Up to this moment she’d always cherished the illusion that she could stop whenever she chose, pull herself together, like a child saying, ‘I’m going to be good now, for ever and ever,’ as if the debilitating years could be dissolved in a single flash of resolution and she could wake up next morning slender and beautiful, radiantly healthy and gloriously young again.
For one piercing moment she saw the skeleton face of reality rise up from the pit. She shut her eyes tight, forcing the image away, down, out of perception and consciousness. She slid back, lying full-length on the satin spread, and dropped at once into a doze that lasted barely a minute.
When she opened her eyes again she had the impression that she had been asleep for a long time. The brandy had resumed its interrupted work; she felt relaxed and dulled. The terror had vanished, leaving behind only a hazy notion that she ought to ring her doctor. She raised herself up and went with a kind of floating motion into the dressing room that linked–or, more accurately, separated–her room from that of her husband’s.
The phone stood on a small table at the other side of the room. She wove her way towards it, sat down and dialled the number. The engaged signal sounded in her ear. Not at all put out, she replaced the receiver and leaned back in her chair, ready to try again in a couple of minutes. It never occurred to her to wonder whether fifteen minutes before the start of evening surgery might not be an ideal time to phone a busy doctor.
Owen Yorke turned his large black saloon car into the narrow road–little more than a lane, really–that led to the secluded house where he lived with Zena. He had never been able to think of The Sycamores as home although he had inhabited it for half of his fifty years.
His speed dropped until he was barely keeping the car in motion. He hadn’t consciously slackened the pressure of his foot on the accelerator, it was just that he was finding it more and more difficult every evening to propel himself towards the house at all.

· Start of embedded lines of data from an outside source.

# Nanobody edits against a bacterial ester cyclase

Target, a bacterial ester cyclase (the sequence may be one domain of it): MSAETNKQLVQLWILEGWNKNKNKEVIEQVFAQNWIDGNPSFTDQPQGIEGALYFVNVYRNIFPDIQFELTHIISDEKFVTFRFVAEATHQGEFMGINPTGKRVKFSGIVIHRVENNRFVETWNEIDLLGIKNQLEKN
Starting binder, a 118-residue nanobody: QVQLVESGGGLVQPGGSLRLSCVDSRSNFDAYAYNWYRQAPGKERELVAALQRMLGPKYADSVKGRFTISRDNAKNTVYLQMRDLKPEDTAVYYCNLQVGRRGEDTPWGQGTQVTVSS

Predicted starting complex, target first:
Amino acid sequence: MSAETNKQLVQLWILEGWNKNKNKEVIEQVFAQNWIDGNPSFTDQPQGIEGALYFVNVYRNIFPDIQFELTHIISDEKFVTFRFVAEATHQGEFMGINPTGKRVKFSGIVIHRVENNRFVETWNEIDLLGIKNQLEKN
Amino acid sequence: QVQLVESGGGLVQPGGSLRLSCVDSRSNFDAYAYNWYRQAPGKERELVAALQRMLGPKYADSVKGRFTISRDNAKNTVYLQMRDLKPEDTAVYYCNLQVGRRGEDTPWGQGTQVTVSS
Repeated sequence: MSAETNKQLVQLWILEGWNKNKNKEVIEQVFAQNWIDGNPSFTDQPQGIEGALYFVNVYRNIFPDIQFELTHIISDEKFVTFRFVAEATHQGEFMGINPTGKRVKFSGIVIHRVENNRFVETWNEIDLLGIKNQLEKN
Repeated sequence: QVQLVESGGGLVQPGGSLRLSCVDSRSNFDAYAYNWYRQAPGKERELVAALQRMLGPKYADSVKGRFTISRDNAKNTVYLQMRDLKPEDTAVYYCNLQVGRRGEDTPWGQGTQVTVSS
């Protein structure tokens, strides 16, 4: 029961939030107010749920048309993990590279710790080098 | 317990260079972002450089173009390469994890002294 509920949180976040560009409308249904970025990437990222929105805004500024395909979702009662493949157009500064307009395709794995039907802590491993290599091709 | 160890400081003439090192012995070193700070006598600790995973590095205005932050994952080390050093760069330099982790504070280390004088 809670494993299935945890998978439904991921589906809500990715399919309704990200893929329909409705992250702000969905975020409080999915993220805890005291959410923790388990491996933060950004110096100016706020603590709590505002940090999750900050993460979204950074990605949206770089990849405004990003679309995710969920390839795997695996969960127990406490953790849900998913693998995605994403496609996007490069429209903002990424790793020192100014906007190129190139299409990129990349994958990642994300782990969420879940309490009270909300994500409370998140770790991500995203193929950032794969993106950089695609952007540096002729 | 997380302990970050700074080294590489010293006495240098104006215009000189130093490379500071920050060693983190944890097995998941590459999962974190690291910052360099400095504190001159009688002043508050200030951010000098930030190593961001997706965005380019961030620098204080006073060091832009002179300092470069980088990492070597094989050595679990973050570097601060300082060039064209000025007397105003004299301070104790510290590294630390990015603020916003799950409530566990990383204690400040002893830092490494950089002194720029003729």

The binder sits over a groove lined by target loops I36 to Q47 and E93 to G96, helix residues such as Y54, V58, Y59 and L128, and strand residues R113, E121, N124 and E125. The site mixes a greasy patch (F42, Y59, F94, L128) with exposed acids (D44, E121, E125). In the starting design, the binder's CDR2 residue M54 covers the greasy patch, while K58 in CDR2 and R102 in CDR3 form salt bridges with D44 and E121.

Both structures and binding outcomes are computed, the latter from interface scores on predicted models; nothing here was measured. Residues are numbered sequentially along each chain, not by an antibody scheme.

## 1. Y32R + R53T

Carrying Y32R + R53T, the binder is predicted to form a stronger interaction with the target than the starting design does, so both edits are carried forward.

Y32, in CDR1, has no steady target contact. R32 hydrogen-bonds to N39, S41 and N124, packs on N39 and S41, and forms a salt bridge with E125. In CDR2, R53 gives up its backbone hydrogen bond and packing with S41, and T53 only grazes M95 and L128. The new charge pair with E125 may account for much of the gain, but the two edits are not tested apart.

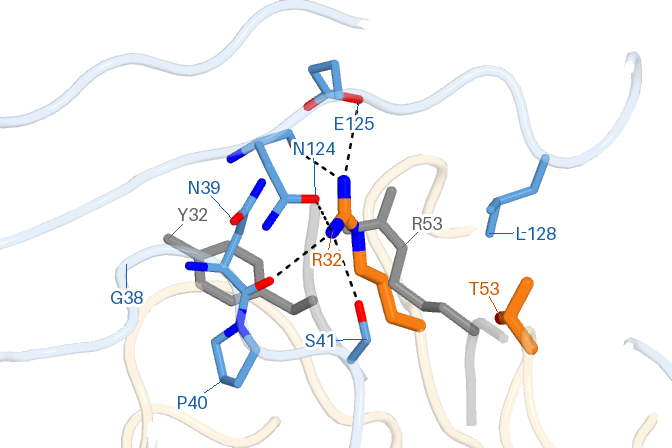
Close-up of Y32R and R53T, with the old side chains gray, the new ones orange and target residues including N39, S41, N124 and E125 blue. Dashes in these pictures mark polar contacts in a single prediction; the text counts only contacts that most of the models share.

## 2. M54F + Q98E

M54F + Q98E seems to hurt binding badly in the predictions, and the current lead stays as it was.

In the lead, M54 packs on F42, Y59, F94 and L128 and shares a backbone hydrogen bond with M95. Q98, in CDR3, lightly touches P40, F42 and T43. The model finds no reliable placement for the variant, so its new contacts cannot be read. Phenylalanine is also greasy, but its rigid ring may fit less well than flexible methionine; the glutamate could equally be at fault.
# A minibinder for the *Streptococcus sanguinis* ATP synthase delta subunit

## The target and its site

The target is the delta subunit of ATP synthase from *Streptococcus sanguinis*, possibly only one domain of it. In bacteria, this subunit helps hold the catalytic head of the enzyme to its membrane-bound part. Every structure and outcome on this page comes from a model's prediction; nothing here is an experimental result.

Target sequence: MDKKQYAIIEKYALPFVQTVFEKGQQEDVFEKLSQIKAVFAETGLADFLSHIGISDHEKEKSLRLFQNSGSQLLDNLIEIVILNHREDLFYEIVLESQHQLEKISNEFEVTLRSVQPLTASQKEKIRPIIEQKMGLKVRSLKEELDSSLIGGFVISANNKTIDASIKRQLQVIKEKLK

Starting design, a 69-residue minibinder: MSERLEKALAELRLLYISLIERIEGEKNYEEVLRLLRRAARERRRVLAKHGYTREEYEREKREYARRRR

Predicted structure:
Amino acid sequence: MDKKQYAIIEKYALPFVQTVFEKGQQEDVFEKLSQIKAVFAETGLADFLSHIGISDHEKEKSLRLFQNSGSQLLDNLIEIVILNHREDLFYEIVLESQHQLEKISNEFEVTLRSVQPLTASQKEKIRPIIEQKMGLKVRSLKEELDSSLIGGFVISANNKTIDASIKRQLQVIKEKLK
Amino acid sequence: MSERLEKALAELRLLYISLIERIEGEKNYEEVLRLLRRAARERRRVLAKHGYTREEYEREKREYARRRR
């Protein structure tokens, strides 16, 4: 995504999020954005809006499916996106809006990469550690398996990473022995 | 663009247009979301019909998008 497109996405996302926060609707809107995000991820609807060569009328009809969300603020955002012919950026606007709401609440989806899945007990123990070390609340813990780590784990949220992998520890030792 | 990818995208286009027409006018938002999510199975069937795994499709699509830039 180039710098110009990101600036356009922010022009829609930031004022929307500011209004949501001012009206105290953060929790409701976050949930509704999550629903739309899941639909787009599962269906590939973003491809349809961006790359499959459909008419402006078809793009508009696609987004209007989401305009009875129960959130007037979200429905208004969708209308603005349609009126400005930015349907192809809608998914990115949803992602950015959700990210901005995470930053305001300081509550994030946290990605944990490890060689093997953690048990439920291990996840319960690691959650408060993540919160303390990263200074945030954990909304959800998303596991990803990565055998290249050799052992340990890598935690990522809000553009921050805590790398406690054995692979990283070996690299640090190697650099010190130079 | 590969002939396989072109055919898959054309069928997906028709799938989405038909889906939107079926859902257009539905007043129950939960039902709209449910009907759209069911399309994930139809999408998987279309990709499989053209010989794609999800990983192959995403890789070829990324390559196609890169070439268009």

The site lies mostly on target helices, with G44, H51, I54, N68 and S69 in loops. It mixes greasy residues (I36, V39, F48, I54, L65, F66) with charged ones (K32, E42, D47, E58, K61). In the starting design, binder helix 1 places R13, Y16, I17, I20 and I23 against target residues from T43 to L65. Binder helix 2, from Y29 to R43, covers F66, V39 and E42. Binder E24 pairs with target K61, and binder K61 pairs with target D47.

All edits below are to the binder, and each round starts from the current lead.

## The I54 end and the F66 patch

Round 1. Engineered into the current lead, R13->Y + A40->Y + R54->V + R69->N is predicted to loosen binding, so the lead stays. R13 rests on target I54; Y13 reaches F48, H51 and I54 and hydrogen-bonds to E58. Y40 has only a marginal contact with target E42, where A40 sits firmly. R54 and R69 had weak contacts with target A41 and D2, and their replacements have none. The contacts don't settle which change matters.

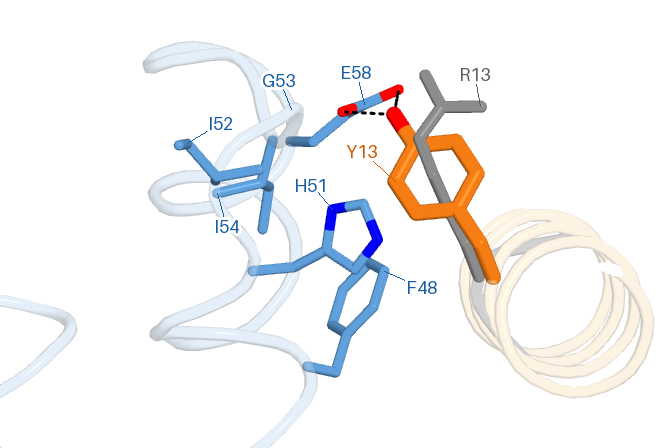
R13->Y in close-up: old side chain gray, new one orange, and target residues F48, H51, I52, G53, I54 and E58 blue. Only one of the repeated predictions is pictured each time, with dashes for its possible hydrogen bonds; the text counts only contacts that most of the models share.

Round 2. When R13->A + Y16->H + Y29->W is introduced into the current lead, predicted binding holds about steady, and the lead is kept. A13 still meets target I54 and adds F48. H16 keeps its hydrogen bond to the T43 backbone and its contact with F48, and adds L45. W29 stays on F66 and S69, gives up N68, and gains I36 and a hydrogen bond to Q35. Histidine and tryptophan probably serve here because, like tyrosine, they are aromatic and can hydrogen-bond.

A couple of weeks back his eye had fallen on a paragraph in the paper, some man who’d been missing from home for more than a month, a prosperous professional man with a family life that seemed ordinary enough; he’d turned up, unkempt, half-starving, in a bleak little mining town in the north, hundreds of miles away from his comfortable base. Discovered by a policeman late at night, sitting all alone on a stone bench outside the post office in the middle of a snowstorm. He hadn’t been able to offer any explanation.
The item had stuck in Owen’s mind. It was the kind of trivial news story which didn’t merit a follow-up. One never knew how it ended or indeed, why it had begun. The thought of that man would spring into Owen’s brain quite often now as he opened the door of his car in the evenings and a prickle of fear was beginning to accompany the thought.
All his life he had relied on the exercise of his will to channel his energies and discipline his emotions and desires so that the whole of his conscious effort kept him unswervingly directed towards the goal he saw so clearly.